Photo courtesy of The Pittsburgh Post-Gazette's terrific Empty Netters Blog
Sid the Kid
May 18, 2005–Rimouski, Quebec, Canada
Fans from all over Rimouski, the small French-Canadian town in eastern Quebec, are lined up in the parking lot outside the Colisée de Rimouski. The early birds pulled into the parking lot before dawn to queue up for the hottest ticket in town. The only ticket in town, really—a chance to see their beloved Major Junior hockey team, the Oceanic, play in the 2005 Memorial Cup playoffs.

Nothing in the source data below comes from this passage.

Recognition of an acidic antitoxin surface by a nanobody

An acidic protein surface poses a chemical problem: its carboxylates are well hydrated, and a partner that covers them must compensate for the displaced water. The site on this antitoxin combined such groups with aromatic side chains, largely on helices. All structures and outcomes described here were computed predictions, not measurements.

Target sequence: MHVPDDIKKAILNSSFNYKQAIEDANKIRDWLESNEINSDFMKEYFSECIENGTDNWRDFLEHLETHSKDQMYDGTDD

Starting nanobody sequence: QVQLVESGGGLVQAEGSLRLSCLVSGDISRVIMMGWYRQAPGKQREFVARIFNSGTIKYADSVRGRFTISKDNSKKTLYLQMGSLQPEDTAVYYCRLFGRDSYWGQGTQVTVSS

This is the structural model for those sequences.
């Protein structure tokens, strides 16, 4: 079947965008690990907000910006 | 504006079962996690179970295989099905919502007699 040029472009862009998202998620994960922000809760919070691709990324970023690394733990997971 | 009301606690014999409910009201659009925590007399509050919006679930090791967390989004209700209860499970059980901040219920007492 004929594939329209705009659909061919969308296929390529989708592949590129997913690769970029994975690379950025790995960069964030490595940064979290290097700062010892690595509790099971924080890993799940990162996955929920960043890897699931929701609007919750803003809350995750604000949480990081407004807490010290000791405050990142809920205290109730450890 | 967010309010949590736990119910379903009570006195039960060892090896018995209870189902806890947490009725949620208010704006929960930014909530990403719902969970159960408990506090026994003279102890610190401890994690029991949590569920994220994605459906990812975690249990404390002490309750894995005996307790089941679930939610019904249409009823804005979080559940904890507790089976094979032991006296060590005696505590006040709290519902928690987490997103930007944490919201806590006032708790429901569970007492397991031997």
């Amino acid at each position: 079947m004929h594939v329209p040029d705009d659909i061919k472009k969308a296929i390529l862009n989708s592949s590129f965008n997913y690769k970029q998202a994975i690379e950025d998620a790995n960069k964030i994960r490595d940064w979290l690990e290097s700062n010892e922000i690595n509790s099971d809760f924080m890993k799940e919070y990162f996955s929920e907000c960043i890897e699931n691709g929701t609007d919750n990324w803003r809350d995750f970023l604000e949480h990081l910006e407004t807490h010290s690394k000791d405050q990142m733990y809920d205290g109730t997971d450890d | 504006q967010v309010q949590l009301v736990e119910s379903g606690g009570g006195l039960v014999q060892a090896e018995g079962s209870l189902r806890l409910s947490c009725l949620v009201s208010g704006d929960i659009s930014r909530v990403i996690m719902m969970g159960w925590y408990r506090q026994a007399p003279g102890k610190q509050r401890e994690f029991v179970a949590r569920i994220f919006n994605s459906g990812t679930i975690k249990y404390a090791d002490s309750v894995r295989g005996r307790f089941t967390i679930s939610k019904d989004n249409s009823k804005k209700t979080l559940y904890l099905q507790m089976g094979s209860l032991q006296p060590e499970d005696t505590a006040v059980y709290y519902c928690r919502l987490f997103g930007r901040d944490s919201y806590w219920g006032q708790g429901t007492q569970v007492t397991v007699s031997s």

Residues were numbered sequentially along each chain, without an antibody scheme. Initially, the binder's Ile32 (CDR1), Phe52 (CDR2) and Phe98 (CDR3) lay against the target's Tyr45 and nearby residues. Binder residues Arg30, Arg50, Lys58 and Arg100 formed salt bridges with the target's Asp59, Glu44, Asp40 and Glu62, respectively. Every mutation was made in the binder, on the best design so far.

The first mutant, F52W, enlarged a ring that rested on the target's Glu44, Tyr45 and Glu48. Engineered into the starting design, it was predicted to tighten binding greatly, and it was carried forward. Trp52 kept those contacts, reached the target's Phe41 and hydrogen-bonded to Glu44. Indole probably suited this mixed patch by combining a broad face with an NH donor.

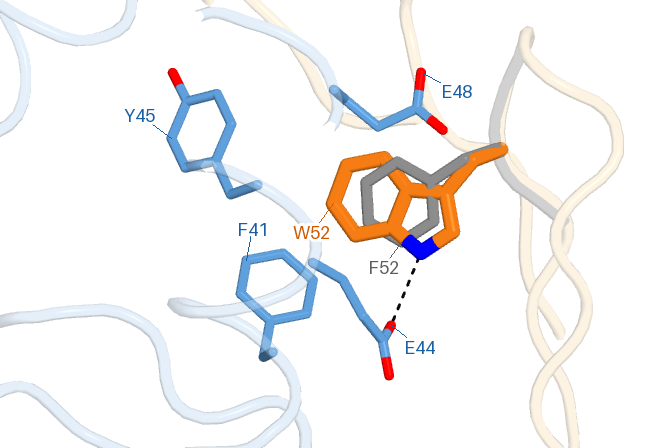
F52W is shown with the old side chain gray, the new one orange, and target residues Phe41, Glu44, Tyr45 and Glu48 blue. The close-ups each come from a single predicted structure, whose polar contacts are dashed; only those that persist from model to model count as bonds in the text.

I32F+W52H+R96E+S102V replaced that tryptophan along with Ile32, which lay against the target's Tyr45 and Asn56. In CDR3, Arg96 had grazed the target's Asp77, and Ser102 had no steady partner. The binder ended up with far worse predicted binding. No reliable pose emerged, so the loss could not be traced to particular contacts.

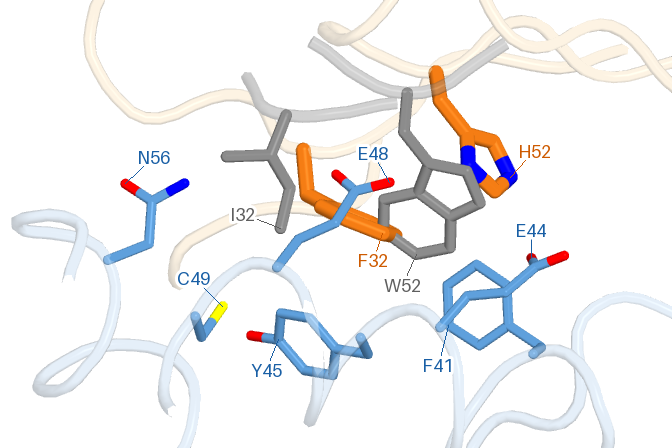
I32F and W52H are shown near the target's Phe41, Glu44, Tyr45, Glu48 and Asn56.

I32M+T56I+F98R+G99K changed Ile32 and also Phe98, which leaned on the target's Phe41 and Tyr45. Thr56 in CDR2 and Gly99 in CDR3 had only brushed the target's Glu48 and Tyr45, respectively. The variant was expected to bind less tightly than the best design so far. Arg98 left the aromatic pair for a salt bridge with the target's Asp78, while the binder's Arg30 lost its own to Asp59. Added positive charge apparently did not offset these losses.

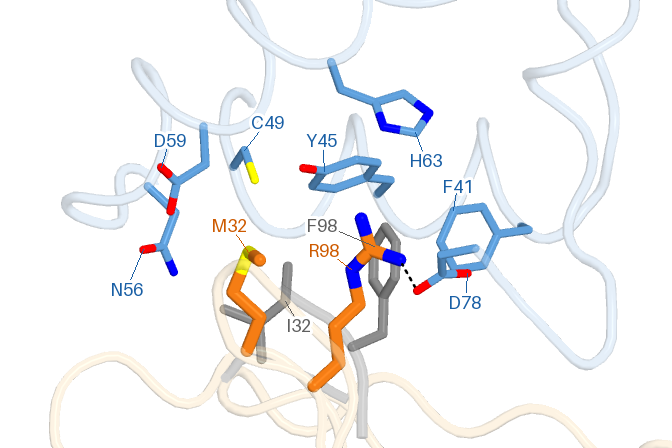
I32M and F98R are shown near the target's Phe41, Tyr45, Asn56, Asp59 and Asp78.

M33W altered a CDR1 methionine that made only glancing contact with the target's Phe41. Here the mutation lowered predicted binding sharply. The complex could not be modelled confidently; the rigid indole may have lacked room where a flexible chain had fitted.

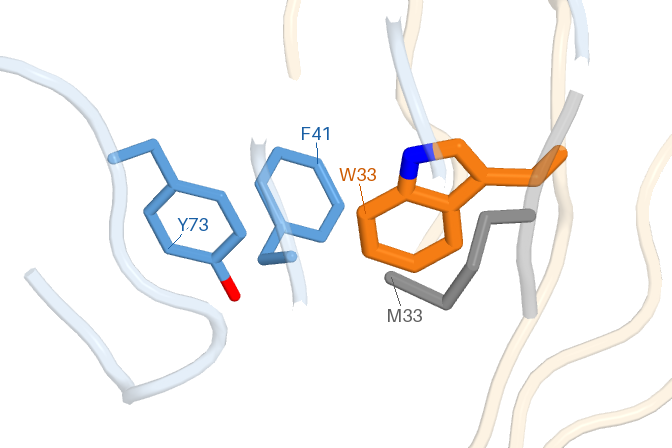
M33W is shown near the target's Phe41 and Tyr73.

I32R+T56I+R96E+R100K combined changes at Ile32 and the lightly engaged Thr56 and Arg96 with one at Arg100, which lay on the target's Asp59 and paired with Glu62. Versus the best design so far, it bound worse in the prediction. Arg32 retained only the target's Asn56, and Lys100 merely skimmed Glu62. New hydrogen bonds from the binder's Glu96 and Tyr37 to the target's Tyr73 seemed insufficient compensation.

Now, there are hundreds humming with excitement waiting for the ticket booth to open. Many are wearing jerseys of their team’s new star, 17-year-old Sidney Crosby. Some call him by his nickname, “Darryl.”

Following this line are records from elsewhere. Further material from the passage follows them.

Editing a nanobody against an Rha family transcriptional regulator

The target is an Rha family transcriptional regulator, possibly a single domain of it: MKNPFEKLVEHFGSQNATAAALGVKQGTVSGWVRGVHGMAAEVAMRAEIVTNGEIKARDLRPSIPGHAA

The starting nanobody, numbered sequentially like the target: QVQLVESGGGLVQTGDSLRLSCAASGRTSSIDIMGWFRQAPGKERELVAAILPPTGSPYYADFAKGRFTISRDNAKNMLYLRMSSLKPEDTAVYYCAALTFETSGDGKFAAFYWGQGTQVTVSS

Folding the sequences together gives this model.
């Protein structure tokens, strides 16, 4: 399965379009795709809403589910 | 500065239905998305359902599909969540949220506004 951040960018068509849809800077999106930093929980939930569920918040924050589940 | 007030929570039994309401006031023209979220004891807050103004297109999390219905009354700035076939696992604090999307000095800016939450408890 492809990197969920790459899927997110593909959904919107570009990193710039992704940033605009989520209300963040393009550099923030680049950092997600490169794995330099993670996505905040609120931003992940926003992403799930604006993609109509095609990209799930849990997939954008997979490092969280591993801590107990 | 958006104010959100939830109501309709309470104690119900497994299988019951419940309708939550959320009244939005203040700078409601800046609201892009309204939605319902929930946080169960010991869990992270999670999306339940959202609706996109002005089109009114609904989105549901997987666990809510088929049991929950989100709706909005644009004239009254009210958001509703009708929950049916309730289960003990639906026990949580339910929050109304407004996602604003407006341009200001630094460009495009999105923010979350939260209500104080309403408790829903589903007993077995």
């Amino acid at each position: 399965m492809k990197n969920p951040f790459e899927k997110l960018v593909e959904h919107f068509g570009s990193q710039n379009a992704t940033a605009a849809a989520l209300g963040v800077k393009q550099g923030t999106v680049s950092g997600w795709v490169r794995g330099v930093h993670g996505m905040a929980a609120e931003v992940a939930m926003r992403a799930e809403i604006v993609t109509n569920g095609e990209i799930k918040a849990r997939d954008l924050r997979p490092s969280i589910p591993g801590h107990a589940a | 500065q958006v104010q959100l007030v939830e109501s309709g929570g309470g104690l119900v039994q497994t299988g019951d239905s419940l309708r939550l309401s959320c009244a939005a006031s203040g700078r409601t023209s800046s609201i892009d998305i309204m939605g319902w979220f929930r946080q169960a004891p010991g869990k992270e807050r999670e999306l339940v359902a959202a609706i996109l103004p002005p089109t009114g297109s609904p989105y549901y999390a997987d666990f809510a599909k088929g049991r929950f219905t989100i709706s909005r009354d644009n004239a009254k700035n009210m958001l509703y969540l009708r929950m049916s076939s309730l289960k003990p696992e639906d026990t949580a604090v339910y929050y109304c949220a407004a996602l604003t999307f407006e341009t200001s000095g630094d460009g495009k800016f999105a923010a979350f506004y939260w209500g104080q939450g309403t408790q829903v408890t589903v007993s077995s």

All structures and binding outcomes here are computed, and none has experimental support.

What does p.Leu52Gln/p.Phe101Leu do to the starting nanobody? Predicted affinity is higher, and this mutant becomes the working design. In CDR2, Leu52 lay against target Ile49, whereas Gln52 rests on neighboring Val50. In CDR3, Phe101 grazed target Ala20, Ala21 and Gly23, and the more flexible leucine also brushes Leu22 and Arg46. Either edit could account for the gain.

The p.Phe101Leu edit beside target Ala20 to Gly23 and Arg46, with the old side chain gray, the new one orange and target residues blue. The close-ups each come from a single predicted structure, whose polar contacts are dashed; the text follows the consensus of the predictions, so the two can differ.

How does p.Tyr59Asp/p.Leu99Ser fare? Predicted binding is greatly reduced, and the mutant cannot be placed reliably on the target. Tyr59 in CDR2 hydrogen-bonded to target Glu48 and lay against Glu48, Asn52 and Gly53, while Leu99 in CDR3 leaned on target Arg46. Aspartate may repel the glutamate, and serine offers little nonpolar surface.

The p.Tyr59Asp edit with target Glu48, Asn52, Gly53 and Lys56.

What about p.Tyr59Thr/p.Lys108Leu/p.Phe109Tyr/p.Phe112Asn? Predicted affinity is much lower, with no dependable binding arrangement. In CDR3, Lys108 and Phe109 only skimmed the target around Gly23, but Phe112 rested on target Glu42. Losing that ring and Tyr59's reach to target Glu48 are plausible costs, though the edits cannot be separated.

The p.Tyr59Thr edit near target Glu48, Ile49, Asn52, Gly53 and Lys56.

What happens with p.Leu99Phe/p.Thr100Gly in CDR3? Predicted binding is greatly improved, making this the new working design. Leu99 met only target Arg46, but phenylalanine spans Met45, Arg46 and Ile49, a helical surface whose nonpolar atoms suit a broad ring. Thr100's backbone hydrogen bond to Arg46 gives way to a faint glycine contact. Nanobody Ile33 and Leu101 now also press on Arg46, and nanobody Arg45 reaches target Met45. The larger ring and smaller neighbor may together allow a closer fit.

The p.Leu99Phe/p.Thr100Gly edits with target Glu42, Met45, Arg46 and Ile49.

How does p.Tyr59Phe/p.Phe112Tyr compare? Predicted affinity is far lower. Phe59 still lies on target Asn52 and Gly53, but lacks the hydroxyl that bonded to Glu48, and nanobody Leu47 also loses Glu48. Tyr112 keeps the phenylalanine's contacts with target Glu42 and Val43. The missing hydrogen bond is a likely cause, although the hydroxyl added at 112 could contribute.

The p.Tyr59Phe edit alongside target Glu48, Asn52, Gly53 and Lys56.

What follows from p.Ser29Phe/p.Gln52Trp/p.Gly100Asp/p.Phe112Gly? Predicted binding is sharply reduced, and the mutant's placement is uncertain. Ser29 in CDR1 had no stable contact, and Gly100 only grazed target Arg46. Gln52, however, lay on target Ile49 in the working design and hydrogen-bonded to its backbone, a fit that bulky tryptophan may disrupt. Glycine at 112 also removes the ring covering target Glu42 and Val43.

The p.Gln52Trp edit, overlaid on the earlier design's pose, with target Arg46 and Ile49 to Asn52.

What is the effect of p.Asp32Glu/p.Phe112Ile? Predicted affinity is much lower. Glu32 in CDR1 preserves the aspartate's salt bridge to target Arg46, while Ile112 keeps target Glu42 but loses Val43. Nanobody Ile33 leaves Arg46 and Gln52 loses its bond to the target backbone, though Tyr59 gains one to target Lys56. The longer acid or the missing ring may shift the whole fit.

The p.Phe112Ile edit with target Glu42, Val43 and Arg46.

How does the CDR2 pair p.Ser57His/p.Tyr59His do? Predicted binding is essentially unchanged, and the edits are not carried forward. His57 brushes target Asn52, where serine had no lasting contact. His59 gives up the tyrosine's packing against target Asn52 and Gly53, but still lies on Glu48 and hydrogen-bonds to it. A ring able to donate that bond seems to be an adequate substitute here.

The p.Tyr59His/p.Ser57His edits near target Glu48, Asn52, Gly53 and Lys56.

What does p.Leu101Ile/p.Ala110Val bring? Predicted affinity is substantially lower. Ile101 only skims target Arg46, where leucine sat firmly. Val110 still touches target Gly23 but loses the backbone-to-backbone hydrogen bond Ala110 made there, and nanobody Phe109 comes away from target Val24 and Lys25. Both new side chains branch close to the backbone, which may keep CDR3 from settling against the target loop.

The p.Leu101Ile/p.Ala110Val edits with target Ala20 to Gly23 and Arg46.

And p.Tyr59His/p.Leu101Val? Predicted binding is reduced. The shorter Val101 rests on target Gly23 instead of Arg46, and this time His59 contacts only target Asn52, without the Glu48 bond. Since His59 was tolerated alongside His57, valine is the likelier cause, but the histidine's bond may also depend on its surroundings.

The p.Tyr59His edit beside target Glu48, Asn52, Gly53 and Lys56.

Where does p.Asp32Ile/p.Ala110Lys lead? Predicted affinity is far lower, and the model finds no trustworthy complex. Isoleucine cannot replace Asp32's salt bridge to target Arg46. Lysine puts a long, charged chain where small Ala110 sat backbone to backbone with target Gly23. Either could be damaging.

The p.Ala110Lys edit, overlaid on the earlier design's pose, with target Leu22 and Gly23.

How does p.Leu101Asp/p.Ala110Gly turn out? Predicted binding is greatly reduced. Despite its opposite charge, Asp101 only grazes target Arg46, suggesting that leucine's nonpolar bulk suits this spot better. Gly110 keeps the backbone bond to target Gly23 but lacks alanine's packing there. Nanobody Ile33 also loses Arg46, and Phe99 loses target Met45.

The young kid from Cole Harbor, Nova Scotia, earned the handle—a reference to former Toronto Maple Leafs Hall of Famer Darryl Sittler, who once scored 10 points in a single game—after the kid himself scored eight in his first game with the Oceanic. “Darryl dirigera l’équipe à un championnat,” the fans hope aloud in the parking lot.
Suddenly, a commotion. A skinny, mop-haired kid emerges at the back of the line carrying a buffet of the holiest of Canadian delicacies: Tim Horton’s doughnuts. The tower of boxes leans like the Tower of Pisa, and his buddies are in tow with jugs of juice and coffee for the loyal fans.

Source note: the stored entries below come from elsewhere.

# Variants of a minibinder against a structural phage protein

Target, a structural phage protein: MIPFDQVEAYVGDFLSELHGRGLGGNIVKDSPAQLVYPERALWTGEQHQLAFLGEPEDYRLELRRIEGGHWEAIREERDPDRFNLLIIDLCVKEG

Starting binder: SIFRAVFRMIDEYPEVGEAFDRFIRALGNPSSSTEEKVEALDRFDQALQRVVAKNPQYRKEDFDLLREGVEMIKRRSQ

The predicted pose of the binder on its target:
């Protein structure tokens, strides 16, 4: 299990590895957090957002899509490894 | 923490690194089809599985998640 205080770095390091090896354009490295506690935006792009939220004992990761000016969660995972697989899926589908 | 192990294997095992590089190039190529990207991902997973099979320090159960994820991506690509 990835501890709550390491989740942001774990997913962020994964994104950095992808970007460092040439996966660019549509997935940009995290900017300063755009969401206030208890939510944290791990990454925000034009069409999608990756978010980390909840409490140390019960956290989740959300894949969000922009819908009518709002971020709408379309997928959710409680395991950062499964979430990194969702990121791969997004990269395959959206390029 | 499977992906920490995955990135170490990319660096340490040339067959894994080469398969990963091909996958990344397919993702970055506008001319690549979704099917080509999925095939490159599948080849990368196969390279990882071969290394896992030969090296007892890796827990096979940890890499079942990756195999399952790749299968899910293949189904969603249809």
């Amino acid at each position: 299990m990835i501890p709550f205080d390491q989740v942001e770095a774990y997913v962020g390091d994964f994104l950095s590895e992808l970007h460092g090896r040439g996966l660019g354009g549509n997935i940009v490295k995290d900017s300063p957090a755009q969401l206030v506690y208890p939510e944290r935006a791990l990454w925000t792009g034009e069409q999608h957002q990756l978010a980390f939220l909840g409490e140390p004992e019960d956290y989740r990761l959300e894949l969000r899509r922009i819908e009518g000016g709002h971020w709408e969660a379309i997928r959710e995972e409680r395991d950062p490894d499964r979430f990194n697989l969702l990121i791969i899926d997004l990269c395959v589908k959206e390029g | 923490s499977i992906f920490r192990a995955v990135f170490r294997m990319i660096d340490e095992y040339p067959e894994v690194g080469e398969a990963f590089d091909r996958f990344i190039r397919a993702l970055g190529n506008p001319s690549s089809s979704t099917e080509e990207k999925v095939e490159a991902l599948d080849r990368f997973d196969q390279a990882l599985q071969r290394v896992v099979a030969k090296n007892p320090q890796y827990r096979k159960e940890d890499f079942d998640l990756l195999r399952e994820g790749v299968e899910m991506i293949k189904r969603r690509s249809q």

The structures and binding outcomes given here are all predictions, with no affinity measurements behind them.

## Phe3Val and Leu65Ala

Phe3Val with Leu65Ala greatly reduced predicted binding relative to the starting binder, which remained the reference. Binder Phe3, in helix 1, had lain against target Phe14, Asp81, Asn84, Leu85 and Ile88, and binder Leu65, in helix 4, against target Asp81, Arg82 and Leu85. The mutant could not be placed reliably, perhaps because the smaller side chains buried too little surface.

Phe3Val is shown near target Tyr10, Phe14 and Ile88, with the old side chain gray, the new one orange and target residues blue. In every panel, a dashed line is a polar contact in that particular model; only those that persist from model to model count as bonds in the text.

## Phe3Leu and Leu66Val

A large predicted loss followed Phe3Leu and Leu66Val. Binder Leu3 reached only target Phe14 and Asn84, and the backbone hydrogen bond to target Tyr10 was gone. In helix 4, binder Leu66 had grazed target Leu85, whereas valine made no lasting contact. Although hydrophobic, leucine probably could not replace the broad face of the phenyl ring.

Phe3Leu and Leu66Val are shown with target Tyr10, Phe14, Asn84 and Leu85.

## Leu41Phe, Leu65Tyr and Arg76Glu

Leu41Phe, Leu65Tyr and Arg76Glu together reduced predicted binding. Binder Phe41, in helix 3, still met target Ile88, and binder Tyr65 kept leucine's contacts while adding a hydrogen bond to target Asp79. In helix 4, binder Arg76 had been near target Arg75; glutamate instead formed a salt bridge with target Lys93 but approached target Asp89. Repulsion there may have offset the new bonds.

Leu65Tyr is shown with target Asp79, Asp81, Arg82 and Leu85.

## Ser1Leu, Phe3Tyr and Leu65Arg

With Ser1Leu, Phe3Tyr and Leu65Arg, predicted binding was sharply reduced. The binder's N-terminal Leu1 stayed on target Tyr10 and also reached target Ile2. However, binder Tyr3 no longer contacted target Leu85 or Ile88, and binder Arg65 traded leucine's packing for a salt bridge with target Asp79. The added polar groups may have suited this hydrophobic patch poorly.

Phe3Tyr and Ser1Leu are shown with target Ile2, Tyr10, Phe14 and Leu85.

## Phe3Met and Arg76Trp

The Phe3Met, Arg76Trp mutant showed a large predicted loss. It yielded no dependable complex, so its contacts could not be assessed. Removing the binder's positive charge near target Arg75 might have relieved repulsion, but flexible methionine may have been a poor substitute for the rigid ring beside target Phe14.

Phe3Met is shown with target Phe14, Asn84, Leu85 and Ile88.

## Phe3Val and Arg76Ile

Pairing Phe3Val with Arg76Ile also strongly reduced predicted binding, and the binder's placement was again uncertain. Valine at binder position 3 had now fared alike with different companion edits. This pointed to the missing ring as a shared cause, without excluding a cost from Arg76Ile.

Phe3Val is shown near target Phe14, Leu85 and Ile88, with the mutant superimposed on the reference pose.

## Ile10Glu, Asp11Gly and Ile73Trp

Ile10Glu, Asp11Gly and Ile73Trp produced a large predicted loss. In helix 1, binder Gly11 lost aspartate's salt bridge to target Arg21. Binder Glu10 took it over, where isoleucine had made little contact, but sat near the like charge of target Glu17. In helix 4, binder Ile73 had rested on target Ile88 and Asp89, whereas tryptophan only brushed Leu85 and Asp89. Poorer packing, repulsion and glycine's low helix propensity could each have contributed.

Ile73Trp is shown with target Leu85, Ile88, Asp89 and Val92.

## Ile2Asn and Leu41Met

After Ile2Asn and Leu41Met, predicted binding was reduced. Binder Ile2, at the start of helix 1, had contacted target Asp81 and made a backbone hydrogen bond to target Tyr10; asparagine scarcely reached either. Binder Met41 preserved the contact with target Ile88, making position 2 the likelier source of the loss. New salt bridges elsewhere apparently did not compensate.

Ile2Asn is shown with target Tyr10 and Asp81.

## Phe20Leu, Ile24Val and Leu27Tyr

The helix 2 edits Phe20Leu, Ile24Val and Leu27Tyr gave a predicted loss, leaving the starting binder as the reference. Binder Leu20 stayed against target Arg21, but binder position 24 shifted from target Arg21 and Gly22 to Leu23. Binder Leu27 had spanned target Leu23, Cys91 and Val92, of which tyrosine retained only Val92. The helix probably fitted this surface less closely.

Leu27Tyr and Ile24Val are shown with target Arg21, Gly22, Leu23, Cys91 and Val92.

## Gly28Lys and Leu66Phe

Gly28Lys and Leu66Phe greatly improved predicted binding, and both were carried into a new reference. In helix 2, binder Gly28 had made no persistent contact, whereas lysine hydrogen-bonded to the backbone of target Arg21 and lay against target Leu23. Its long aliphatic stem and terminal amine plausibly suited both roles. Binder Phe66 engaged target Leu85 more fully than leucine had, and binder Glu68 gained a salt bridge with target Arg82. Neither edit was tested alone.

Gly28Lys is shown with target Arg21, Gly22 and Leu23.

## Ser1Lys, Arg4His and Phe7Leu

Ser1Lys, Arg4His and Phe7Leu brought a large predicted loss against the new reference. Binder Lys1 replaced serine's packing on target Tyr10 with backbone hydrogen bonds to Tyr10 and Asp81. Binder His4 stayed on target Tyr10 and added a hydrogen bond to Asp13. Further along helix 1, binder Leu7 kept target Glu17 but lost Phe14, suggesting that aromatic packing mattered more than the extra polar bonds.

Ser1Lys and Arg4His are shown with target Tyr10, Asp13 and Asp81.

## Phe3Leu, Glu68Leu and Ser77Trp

The fans thank the kid for the free breakfast, but he just shrugs them off and extends his hand. “No, thank you for coming out to support our team,” he says.
Under the baseball cap and curly hair, the delivery boy is actually Sidney Patrick Crosby, idol of Rimouski.
“The rink almost became a second home for us,” Crosby remembers now. “As a kid, our team had some 5 a.m. practice times, so I was lucky to have parents who made a lot of sacrifices for me. My bond with my dad was especially strong. He obviously taught me a lot about the game but more so [about] life in general.”
Like how to act as if you’re still the kid down the street, even when your name is on the back of nearly every fan’s jersey—a rare trait Crosby exhibits to this day.
Sid the Franchise
2005–present
There’s one fact about Crosby that always makes Penguins fans cringe and fans north of the border grin: He grew up rooting for the rival Montreal Canadiens, the team that drafted his father, Troy.
Posters of Guy Lafleur and Maurice “Rocket” Richard adorned the walls of his childhood bedroom. Even now, he can speak conversational French (Sacrebleu!).
So, will we be faced with the excruciating possibility of Sid pulling a LeBron James and announcing his future on a “La Décision Deux” ESPN special when his contract expires in 2013?
Au contraire. Crosby’s love for the Canadiens has run out.
“Things change,” Crosby says with a laugh. “The instant I started playing in Pittsburgh, any of those feelings went away. I haven’t grown to like Montreal very much after what happened at the end of last season.”
Does that mean Sid the Kid will retire in the black and gold like his mentor, Super Mario?
“That’s definitely the plan,” Crosby says. “I love it in Pittsburgh. I love all the guys, and the organization is first-class. There [are] a lot of great things happening here.”
We live in an age when even seemingly immaculate NFL gunslingers succumb to camera-phone mudslinging, when an NBA megastar hosts the public execution of the franchise he once saved and when even our own hometown heroes let us down. A quiet kid who lives by a code? A leader by example? A nice guy? Unfortunately, that doesn’t always sell in the Age of Twitiocy.
If only fans saw more of the real Crosby, the one that exists outside the glow of the TV cameras, they would see a man who is more than an ambassador for the NHL, Reebok or Canada. They would see a genuine role model with uncommon character.